- WORK INSTRUCTION -
Although the records contain pictures, none belong in the copy: restate word for word only the lines from the one with "Pro60Trp among target Arg50, Tyr70 and Phe78." through the one with "Ala49His beside target", both included.

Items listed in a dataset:
================================
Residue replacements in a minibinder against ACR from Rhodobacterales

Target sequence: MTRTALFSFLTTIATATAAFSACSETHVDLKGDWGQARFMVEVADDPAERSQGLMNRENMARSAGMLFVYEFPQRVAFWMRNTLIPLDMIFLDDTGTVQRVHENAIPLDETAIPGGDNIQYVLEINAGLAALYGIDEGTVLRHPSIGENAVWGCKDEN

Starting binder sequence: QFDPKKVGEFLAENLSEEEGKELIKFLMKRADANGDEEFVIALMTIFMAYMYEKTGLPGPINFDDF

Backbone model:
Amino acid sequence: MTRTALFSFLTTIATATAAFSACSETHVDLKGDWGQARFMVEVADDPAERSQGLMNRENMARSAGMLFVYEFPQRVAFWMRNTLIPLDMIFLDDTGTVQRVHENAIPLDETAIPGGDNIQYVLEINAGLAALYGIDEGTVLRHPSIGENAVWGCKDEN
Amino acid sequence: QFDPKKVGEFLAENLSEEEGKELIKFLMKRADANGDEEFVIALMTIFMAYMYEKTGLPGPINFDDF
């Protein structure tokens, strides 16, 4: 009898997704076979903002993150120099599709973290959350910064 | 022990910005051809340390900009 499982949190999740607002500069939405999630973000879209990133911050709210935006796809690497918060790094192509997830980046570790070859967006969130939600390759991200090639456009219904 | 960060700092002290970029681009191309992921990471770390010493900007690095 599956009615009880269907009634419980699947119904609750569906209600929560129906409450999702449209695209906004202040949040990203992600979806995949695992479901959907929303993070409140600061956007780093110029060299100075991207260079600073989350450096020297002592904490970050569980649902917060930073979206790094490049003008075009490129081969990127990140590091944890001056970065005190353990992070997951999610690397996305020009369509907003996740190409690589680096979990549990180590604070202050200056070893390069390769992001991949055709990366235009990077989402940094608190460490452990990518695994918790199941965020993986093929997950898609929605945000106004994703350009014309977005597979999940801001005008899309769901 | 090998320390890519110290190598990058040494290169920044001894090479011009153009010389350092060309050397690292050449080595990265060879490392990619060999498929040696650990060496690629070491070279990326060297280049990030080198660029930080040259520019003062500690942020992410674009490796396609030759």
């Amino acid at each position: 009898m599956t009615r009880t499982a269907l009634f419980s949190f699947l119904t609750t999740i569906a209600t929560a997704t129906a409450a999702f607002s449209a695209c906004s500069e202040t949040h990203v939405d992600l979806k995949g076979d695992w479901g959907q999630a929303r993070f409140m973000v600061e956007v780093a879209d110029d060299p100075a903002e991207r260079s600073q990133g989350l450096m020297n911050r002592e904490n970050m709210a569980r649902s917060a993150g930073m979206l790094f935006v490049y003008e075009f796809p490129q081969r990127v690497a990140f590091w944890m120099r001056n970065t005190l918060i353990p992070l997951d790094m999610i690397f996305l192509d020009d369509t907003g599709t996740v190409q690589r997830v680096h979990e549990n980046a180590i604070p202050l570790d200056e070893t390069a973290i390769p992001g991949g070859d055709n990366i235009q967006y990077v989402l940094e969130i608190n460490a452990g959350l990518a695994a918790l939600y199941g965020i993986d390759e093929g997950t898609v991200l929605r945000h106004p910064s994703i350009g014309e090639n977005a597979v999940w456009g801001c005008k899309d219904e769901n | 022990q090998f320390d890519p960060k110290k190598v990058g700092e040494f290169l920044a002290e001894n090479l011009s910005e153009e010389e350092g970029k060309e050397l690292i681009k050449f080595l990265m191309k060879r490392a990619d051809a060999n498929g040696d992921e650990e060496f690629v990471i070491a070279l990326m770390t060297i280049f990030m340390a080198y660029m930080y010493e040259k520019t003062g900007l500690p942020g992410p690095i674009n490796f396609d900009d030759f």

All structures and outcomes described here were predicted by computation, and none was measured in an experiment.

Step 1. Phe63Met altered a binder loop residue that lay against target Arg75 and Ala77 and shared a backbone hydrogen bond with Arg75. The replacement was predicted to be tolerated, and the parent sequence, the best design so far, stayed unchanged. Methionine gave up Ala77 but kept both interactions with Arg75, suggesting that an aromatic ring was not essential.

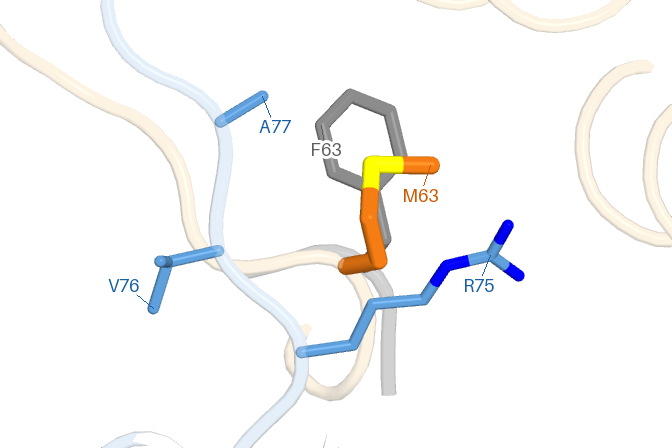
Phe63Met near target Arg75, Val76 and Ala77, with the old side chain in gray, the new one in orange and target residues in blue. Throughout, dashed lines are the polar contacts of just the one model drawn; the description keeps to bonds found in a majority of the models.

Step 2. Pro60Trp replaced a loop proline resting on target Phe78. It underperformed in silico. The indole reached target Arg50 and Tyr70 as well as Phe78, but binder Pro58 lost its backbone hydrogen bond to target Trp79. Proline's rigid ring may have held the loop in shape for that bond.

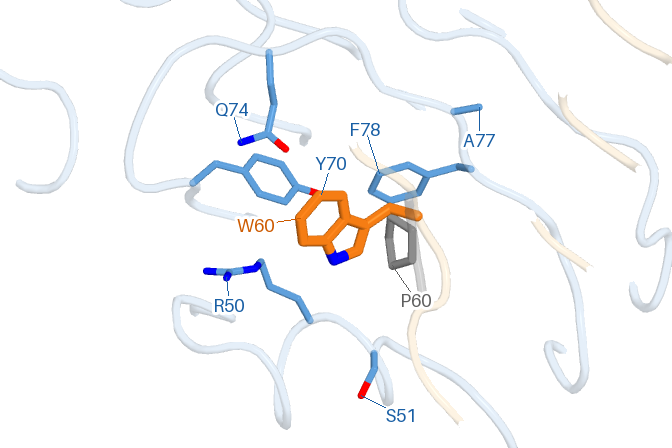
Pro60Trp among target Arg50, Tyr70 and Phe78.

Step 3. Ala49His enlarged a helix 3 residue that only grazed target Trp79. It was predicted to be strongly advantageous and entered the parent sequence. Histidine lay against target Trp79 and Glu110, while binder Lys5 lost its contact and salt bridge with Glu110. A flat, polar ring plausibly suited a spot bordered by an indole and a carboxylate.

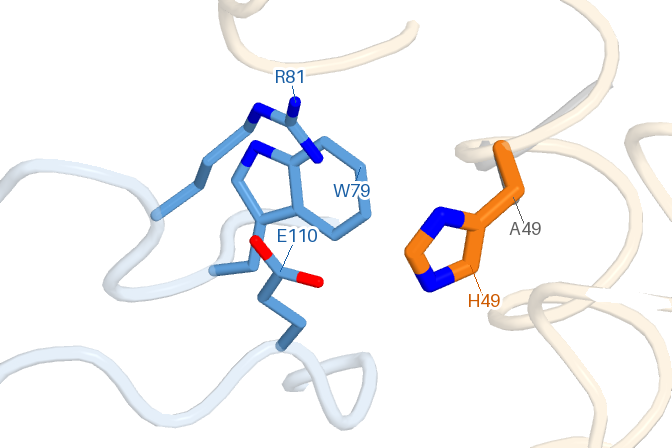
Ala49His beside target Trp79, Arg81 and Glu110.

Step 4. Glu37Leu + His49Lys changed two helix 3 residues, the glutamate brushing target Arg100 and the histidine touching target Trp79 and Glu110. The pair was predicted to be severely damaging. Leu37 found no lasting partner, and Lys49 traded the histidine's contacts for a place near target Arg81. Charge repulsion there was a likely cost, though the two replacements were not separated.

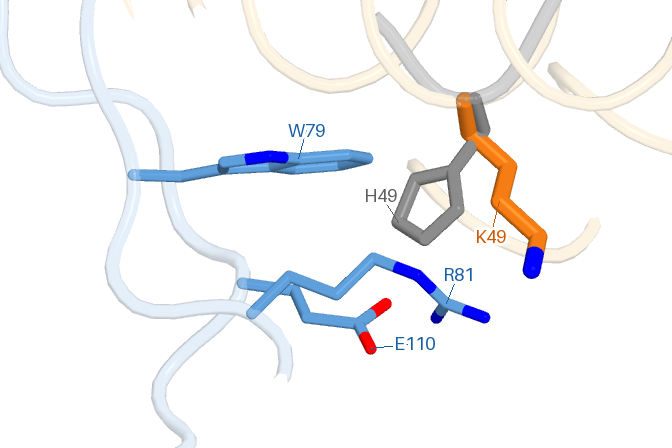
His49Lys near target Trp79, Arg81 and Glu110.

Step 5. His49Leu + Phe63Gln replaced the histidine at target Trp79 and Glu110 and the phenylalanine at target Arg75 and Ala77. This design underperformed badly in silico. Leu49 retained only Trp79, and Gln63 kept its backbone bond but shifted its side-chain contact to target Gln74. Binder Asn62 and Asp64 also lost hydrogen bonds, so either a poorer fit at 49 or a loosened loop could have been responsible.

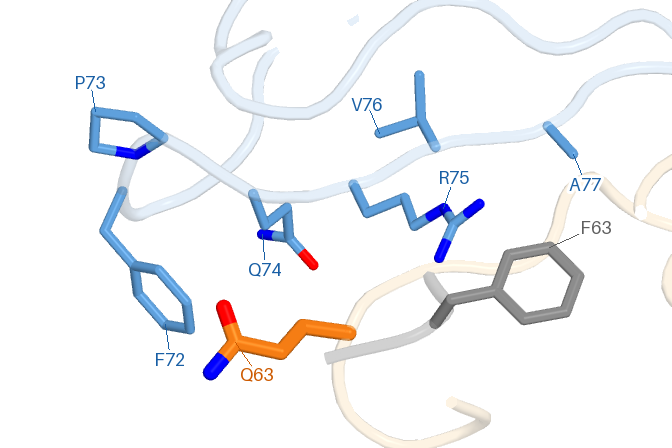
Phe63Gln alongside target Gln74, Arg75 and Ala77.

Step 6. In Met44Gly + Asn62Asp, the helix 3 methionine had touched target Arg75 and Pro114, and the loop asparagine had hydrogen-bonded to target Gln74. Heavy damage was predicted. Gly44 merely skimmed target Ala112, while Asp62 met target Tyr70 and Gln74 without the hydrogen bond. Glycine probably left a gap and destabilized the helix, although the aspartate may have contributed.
================================
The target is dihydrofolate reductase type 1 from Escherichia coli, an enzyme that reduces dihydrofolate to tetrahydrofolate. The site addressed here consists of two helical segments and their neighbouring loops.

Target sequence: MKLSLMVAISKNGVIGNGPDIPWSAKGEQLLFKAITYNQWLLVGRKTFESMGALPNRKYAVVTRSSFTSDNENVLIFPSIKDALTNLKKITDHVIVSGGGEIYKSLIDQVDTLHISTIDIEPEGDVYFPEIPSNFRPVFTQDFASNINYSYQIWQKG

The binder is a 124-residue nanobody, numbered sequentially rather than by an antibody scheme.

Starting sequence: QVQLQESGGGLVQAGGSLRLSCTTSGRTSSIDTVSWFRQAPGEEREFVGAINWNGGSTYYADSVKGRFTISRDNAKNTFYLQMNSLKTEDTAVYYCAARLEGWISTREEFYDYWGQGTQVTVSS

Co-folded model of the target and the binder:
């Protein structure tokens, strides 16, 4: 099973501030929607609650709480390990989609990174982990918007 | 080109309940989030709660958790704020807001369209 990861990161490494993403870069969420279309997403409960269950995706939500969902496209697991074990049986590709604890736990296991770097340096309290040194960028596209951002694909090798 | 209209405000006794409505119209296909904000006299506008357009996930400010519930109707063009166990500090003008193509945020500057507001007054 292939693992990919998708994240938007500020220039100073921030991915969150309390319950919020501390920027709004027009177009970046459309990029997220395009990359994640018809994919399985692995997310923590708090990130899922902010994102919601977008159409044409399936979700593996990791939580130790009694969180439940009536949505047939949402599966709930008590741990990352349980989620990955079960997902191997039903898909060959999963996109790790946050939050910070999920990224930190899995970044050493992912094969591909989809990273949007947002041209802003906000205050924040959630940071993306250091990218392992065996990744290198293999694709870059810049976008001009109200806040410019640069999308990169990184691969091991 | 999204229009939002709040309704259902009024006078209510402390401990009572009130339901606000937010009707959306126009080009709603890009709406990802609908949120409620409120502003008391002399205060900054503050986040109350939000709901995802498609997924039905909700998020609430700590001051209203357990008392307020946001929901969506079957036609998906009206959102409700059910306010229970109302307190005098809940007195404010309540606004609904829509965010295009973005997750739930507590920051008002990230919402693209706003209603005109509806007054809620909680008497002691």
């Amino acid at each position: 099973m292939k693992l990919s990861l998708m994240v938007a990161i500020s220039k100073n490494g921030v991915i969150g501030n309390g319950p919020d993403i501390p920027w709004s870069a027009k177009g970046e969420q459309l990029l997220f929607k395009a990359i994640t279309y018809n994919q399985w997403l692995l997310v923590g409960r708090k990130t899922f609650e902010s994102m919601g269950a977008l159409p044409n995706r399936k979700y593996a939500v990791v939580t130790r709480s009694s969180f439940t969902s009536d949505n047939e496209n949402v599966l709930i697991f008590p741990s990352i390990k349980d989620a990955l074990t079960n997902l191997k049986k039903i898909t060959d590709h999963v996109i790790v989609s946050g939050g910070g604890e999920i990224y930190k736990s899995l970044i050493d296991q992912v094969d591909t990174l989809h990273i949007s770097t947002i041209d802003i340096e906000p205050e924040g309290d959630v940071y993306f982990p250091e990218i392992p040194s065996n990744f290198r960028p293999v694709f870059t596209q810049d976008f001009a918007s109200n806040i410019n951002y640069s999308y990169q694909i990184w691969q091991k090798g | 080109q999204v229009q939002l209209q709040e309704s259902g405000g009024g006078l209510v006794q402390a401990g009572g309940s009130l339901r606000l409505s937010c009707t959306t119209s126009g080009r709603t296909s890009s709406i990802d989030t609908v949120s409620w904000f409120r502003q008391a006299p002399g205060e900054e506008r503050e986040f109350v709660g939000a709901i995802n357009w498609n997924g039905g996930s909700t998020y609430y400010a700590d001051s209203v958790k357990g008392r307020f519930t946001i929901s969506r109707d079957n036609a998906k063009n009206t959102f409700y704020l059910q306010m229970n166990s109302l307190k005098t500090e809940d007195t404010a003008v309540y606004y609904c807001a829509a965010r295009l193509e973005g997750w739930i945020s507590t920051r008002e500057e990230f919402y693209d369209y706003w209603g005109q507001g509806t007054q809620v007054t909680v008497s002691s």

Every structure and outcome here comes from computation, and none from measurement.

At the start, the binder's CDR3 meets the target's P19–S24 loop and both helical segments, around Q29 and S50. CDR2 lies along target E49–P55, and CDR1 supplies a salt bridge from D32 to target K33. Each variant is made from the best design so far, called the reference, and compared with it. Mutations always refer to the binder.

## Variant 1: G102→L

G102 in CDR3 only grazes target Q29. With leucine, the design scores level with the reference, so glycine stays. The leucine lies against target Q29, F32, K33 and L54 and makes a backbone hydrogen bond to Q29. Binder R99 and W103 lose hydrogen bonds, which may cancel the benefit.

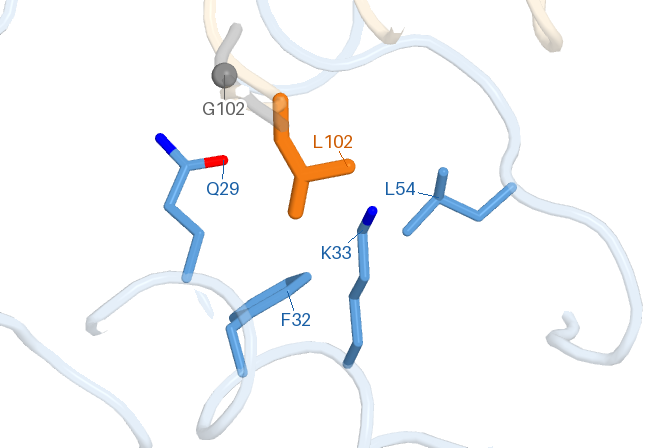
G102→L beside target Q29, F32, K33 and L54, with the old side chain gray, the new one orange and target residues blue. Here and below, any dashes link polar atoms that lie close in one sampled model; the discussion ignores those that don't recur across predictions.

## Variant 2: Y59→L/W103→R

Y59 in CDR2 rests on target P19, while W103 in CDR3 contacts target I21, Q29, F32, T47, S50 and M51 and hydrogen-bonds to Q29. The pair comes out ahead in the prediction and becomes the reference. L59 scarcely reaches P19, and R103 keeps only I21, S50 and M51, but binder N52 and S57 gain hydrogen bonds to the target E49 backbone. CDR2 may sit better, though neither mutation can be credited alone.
================================
- RESPONSE -
Pro60Trp among target Arg50, Tyr70 and Phe78.

Step 3. Ala49His enlarged a helix 3 residue that only grazed target Trp79. It was predicted to be strongly advantageous and entered the parent sequence. Histidine lay against target Trp79 and Glu110, while binder Lys5 lost its contact and salt bridge with Glu110. A flat, polar ring plausibly suited a spot bordered by an indole and a carboxylate.

Ala49His beside target Trp79, Arg81 and Glu110.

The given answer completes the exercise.